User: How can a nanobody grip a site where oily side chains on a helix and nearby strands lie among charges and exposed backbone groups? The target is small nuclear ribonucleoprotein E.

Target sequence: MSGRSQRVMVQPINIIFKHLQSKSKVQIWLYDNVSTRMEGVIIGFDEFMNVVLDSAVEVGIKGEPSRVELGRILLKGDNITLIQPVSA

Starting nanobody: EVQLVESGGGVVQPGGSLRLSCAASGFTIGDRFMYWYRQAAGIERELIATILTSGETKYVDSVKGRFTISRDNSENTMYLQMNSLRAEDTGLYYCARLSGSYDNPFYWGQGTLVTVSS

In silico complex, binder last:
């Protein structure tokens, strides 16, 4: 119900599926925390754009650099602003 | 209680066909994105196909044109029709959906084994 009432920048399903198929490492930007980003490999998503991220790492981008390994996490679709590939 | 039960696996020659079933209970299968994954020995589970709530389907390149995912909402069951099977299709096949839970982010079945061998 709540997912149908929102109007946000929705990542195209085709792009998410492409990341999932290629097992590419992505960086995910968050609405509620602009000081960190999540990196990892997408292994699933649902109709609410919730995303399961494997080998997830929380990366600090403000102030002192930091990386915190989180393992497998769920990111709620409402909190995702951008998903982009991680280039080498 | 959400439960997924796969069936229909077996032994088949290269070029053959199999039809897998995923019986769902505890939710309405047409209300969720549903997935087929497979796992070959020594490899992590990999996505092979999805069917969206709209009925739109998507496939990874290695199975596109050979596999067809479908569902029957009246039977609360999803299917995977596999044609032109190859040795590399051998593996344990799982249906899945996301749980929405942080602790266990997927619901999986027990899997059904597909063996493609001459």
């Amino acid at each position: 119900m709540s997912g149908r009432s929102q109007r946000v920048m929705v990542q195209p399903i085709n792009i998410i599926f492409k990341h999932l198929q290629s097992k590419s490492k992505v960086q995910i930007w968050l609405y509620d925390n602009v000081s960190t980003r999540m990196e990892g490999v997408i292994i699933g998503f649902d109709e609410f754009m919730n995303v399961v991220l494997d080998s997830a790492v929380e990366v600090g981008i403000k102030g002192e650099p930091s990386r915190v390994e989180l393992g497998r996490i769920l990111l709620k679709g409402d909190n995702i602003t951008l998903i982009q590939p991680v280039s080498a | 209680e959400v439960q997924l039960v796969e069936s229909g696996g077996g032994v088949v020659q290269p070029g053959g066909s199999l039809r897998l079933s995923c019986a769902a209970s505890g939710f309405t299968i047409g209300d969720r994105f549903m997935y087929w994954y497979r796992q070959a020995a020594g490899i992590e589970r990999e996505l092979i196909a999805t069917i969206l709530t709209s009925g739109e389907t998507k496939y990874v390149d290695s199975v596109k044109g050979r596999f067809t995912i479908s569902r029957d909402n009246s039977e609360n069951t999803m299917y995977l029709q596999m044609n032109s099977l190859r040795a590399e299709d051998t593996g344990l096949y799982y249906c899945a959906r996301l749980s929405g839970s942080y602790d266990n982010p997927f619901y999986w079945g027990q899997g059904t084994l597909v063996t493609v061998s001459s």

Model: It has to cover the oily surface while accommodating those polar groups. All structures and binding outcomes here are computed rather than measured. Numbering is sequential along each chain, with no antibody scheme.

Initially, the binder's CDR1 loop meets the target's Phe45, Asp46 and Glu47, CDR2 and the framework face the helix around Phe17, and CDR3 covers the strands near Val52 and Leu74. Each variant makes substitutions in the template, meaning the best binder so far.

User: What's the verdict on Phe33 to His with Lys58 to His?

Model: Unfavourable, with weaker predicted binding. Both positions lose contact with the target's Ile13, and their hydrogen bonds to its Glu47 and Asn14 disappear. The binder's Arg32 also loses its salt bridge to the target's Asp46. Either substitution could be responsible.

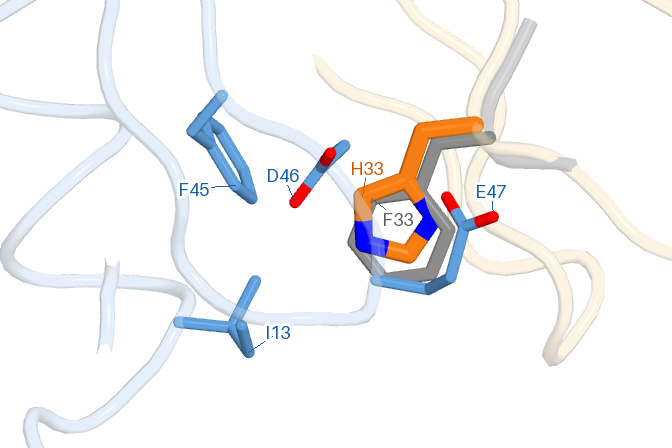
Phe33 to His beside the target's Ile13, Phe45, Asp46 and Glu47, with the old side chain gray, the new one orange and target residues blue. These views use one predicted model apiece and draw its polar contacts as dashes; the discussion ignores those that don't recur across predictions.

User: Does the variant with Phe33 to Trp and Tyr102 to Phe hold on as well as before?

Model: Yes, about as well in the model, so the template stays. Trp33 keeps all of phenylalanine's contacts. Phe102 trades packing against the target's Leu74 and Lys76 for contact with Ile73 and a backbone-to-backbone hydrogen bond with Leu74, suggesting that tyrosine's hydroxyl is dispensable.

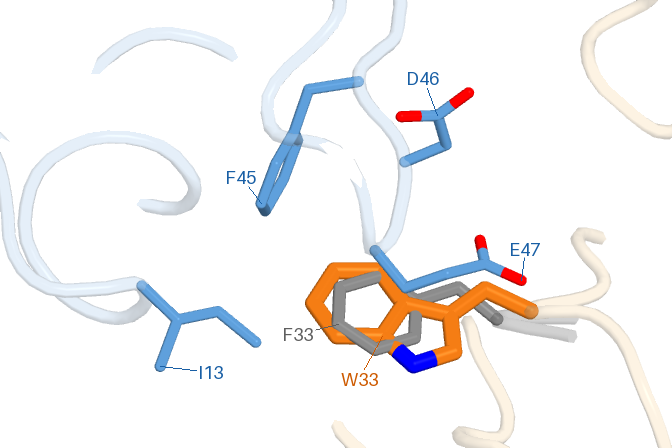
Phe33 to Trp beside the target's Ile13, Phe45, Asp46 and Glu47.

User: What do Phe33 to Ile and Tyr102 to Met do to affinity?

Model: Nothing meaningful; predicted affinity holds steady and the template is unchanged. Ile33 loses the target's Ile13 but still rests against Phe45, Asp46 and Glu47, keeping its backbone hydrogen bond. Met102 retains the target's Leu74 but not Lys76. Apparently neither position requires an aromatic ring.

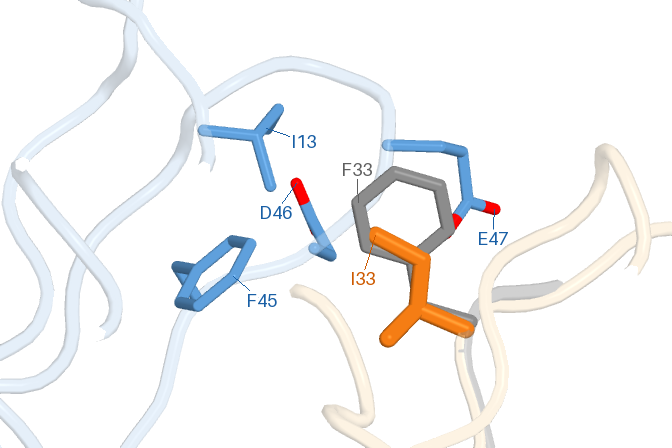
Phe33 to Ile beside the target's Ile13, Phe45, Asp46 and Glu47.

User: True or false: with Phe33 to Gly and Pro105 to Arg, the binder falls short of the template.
***
● Problem details
Find every line of the data that includes the string "User". Copy each of those lines.

● Problem solution
User: How can a nanobody grip a site where oily side chains on a helix and nearby strands lie among charges and exposed backbone groups? The target is small nuclear ribonucleoprotein E.
User: What's the verdict on Phe33 to His with Lys58 to His?
User: Does the variant with Phe33 to Trp and Tyr102 to Phe hold on as well as before?
User: What do Phe33 to Ile and Tyr102 to Met do to affinity?
User: True or false: with Phe33 to Gly and Pro105 to Arg, the binder falls short of the template.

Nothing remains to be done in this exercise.